U.S. Rep. John Dingell is offering an online outline of his proposal to place a $0.50-per-gallon tax on gasoline usage and a $50-per-ton tax on carbon emissions from fossil fuels.

Some details of the plan appear on the Michigan congressman’s website, and he asks his constituents to offer input. Dingell considers the plan essential to putting the U.S. on track towards a reduction in greenhouse-gas emissions of 60%-80% by 2050.

The gas tax would call for consumers to pay an extra $0.50 a gallon of any petroleum-based fuel, such as gasoline and kerosene, in addition to the existing levy. The government would phase in the tax over five years and adjust it for inflation, Dingell says.

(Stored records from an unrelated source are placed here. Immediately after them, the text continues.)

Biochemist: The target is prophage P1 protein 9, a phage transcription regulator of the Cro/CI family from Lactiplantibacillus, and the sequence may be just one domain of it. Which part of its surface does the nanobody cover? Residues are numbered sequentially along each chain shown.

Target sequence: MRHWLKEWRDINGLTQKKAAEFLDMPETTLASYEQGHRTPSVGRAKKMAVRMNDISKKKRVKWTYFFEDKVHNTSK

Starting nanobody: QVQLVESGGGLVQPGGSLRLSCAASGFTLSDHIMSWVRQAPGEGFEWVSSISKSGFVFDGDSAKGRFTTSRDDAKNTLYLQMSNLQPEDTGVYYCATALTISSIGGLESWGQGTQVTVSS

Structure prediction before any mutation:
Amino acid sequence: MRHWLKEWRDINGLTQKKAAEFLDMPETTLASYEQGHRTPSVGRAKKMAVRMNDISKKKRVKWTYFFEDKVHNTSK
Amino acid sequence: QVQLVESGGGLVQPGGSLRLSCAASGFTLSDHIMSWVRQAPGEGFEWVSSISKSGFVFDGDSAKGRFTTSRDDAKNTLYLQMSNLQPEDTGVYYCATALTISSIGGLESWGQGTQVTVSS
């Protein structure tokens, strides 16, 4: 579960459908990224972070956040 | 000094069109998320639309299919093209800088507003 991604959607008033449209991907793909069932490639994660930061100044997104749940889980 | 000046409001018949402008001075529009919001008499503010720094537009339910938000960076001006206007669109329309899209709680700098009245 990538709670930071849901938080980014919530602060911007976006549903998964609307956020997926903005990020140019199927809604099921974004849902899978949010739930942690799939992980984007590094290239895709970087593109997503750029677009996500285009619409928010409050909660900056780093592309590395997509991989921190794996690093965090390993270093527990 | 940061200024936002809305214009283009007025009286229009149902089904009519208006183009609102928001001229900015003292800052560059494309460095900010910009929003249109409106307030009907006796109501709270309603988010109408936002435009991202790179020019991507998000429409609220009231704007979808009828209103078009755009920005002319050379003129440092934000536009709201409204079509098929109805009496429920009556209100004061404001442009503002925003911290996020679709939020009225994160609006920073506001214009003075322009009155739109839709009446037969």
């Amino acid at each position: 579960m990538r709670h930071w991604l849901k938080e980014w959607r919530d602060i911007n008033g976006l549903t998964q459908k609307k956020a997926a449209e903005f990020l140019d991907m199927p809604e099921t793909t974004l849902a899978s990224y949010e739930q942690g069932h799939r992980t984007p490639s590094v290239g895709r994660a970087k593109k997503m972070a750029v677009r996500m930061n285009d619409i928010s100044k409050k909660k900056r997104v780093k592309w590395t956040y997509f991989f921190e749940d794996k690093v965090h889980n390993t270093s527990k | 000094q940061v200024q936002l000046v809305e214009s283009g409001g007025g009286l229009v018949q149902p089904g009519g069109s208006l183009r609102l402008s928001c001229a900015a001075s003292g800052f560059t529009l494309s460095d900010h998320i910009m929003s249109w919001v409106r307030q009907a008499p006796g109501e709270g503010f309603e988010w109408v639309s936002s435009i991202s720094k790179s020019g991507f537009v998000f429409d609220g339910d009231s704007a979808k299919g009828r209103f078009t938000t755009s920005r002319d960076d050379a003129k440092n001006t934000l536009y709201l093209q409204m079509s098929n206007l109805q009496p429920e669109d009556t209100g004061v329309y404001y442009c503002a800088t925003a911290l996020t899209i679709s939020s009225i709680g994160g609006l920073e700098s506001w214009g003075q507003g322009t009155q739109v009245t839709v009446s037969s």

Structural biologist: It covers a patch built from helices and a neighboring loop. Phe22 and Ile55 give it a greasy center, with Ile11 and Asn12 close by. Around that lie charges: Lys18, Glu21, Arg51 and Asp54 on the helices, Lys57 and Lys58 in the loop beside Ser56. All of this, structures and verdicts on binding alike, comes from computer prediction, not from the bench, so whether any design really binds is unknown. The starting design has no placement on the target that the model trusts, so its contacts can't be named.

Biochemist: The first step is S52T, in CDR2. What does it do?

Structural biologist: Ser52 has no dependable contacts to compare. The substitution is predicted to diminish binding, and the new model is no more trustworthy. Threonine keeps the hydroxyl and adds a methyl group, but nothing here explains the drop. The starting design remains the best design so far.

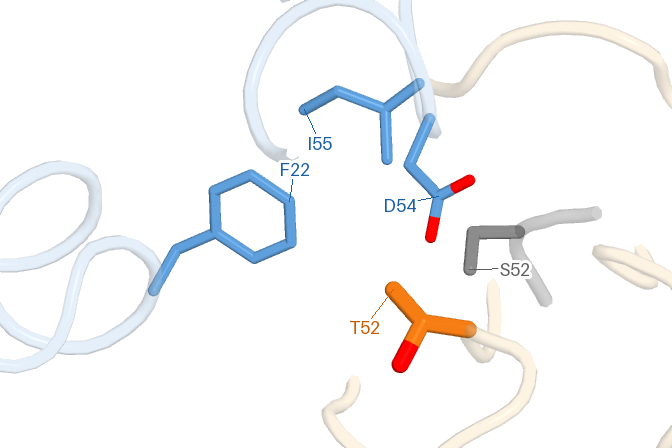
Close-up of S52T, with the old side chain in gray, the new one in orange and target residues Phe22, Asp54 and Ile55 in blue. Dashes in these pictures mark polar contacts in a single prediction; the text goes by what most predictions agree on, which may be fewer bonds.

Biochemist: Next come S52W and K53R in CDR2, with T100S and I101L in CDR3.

Some auto industry executives, including Ford Motor Co. CEO Alan Mulally, have expressed interest in such an idea.

But the plan would exempt the new clean diesel, the lawmaker says, because its fuel-economy benefits (30%) surpass its emissions reduction (20%). Such a caveat may provide Detroit auto makers an incentive to broaden their diesel-vehicle portfolios.

Dingell’s proposal also exempts petroleum-free biofuels. Biofuels blended with petroleum, such as ethanol, only would be taxed on their petroleum portion, he offers.

The plan additionally calls for a $50-per-ton tax on carbon emissions from fossil fuels such as coal, including lignite and peat; petroleum and any petroleum product; and natural gas.

To balance his proposal, Dingell suggests eliminating the primary mortgage interest-rate deduction available for houses that are more than 3,000 sq.-ft. (914 m) in size.

“These homes have contributed to increased sprawl and longer commutes,” Dingell says in the outline. “Despite new homes in and of themselves being more energy efficient, the sheer size, sprawl and commutes lead to dramatically more energy use – or to put it more simply, a larger carbon footprint.”

The tax would exempt historic homes built before 1900, farm houses and homeowners who purchase carbon credits, a scheme in which the government allocates emissions credits to individuals on a per capita basis within the national carbon budget.

Individuals would surrender their credits when buying fuel or electricity. Those wanting or needing more energy would be able to partake in emissions trading to secure more credits.

Dingell’s proposal arrives as lawmakers in Washington hotly debate higher corporate average fuel economy standards.